Directions —
Please retype every entry as written, and keep the pictures out.

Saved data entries

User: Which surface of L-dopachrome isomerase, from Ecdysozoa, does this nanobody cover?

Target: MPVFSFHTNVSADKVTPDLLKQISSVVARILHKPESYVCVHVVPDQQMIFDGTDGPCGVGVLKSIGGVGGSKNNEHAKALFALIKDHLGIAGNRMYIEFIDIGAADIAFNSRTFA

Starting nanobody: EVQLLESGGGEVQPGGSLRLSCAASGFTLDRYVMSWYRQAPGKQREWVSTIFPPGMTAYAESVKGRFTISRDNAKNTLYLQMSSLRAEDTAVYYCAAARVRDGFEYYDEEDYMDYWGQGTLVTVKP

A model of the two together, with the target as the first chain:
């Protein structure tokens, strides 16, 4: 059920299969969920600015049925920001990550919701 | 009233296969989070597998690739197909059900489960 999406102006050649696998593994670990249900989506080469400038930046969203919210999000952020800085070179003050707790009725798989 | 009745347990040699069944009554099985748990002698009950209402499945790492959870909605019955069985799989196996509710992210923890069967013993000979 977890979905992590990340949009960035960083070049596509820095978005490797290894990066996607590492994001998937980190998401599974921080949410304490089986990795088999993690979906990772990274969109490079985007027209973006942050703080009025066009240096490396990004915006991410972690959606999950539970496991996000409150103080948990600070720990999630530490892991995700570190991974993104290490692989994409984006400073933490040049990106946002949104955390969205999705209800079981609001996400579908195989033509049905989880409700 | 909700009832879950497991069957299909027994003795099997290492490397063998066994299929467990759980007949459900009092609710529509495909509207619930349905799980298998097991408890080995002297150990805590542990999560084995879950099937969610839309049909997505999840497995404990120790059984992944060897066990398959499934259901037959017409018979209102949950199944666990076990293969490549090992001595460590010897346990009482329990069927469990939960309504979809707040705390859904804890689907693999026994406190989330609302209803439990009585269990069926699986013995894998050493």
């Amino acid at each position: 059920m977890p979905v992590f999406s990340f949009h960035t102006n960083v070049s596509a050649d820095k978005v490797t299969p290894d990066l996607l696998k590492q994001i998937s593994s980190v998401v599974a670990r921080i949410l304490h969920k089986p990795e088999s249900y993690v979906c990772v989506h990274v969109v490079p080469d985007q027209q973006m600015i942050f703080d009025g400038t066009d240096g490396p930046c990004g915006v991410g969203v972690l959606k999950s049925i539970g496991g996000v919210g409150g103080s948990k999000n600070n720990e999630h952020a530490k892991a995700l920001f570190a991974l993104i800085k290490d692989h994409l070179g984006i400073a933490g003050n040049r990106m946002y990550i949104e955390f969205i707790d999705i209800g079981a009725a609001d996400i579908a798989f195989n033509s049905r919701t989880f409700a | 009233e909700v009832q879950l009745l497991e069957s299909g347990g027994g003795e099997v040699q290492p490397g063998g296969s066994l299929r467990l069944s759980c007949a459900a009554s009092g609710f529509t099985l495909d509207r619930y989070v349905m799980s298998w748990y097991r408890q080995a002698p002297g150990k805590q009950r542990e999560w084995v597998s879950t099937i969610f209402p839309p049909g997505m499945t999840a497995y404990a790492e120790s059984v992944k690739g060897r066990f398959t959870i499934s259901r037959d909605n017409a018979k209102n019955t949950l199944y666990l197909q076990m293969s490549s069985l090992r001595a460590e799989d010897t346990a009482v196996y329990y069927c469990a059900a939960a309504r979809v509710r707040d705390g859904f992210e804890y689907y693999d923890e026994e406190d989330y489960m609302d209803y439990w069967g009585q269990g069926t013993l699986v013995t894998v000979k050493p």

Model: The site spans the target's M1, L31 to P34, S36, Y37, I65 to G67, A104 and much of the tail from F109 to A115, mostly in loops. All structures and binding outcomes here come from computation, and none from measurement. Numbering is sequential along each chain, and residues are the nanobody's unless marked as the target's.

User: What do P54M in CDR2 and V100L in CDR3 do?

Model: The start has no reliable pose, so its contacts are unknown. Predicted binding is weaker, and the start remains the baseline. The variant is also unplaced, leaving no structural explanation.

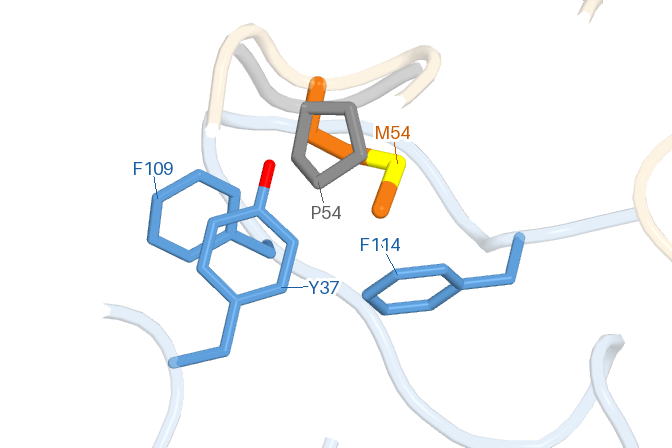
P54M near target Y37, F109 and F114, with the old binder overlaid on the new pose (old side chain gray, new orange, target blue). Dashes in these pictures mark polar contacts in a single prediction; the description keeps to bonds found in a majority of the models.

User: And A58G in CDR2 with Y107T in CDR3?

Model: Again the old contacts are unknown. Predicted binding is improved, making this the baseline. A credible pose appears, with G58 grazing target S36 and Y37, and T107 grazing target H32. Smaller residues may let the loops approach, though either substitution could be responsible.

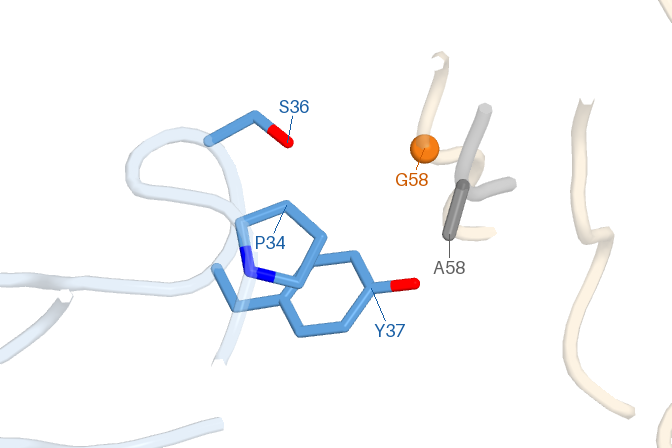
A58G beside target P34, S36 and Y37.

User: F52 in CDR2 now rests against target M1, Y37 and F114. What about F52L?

Response area —
User: Which surface of L-dopachrome isomerase, from Ecdysozoa, does this nanobody cover?

Target: MPVFSFHTNVSADKVTPDLLKQISSVVARILHKPESYVCVHVVPDQQMIFDGTDGPCGVGVLKSIGGVGGSKNNEHAKALFALIKDHLGIAGNRMYIEFIDIGAADIAFNSRTFA

Starting nanobody: EVQLLESGGGEVQPGGSLRLSCAASGFTLDRYVMSWYRQAPGKQREWVSTIFPPGMTAYAESVKGRFTISRDNAKNTLYLQMSSLRAEDTAVYYCAAARVRDGFEYYDEEDYMDYWGQGTLVTVKP

A model of the two together, with the target as the first chain:
């Protein structure tokens, strides 16, 4: 059920299969969920600015049925920001990550919701 | 009233296969989070597998690739197909059900489960 999406102006050649696998593994670990249900989506080469400038930046969203919210999000952020800085070179003050707790009725798989 | 009745347990040699069944009554099985748990002698009950209402499945790492959870909605019955069985799989196996509710992210923890069967013993000979 977890979905992590990340949009960035960083070049596509820095978005490797290894990066996607590492994001998937980190998401599974921080949410304490089986990795088999993690979906990772990274969109490079985007027209973006942050703080009025066009240096490396990004915006991410972690959606999950539970496991996000409150103080948990600070720990999630530490892991995700570190991974993104290490692989994409984006400073933490040049990106946002949104955390969205999705209800079981609001996400579908195989033509049905989880409700 | 909700009832879950497991069957299909027994003795099997290492490397063998066994299929467990759980007949459900009092609710529509495909509207619930349905799980298998097991408890080995002297150990805590542990999560084995879950099937969610839309049909997505999840497995404990120790059984992944060897066990398959499934259901037959017409018979209102949950199944666990076990293969490549090992001595460590010897346990009482329990069927469990939960309504979809707040705390859904804890689907693999026994406190989330609302209803439990009585269990069926699986013995894998050493």
């Amino acid at each position: 059920m977890p979905v992590f999406s990340f949009h960035t102006n960083v070049s596509a050649d820095k978005v490797t299969p290894d990066l996607l696998k590492q994001i998937s593994s980190v998401v599974a670990r921080i949410l304490h969920k089986p990795e088999s249900y993690v979906c990772v989506h990274v969109v490079p080469d985007q027209q973006m600015i942050f703080d009025g400038t066009d240096g490396p930046c990004g915006v991410g969203v972690l959606k999950s049925i539970g496991g996000v919210g409150g103080s948990k999000n600070n720990e999630h952020a530490k892991a995700l920001f570190a991974l993104i800085k290490d692989h994409l070179g984006i400073a933490g003050n040049r990106m946002y990550i949104e955390f969205i707790d999705i209800g079981a009725a609001d996400i579908a798989f195989n033509s049905r919701t989880f409700a | 009233e909700v009832q879950l009745l497991e069957s299909g347990g027994g003795e099997v040699q290492p490397g063998g296969s066994l299929r467990l069944s759980c007949a459900a009554s009092g609710f529509t099985l495909d509207r619930y989070v349905m799980s298998w748990y097991r408890q080995a002698p002297g150990k805590q009950r542990e999560w084995v597998s879950t099937i969610f209402p839309p049909g997505m499945t999840a497995y404990a790492e120790s059984v992944k690739g060897r066990f398959t959870i499934s259901r037959d909605n017409a018979k209102n019955t949950l199944y666990l197909q076990m293969s490549s069985l090992r001595a460590e799989d010897t346990a009482v196996y329990y069927c469990a059900a939960a309504r979809v509710r707040d705390g859904f992210e804890y689907y693999d923890e026994e406190d989330y489960m609302d209803y439990w069967g009585q269990g069926t013993l699986v013995t894998v000979k050493p």

Model: The site spans the target's M1, L31 to P34, S36, Y37, I65 to G67, A104 and much of the tail from F109 to A115, mostly in loops. All structures and binding outcomes here come from computation, and none from measurement. Numbering is sequential along each chain, and residues are the nanobody's unless marked as the target's.

User: What do P54M in CDR2 and V100L in CDR3 do?

Model: The start has no reliable pose, so its contacts are unknown. Predicted binding is weaker, and the start remains the baseline. The variant is also unplaced, leaving no structural explanation.

P54M near target Y37, F109 and F114, with the old binder overlaid on the new pose (old side chain gray, new orange, target blue). Dashes in these pictures mark polar contacts in a single prediction; the description keeps to bonds found in a majority of the models.

User: And A58G in CDR2 with Y107T in CDR3?

Model: Again the old contacts are unknown. Predicted binding is improved, making this the baseline. A credible pose appears, with G58 grazing target S36 and Y37, and T107 grazing target H32. Smaller residues may let the loops approach, though either substitution could be responsible.

A58G beside target P34, S36 and Y37.

User: F52 in CDR2 now rests against target M1, Y37 and F114. What about F52L?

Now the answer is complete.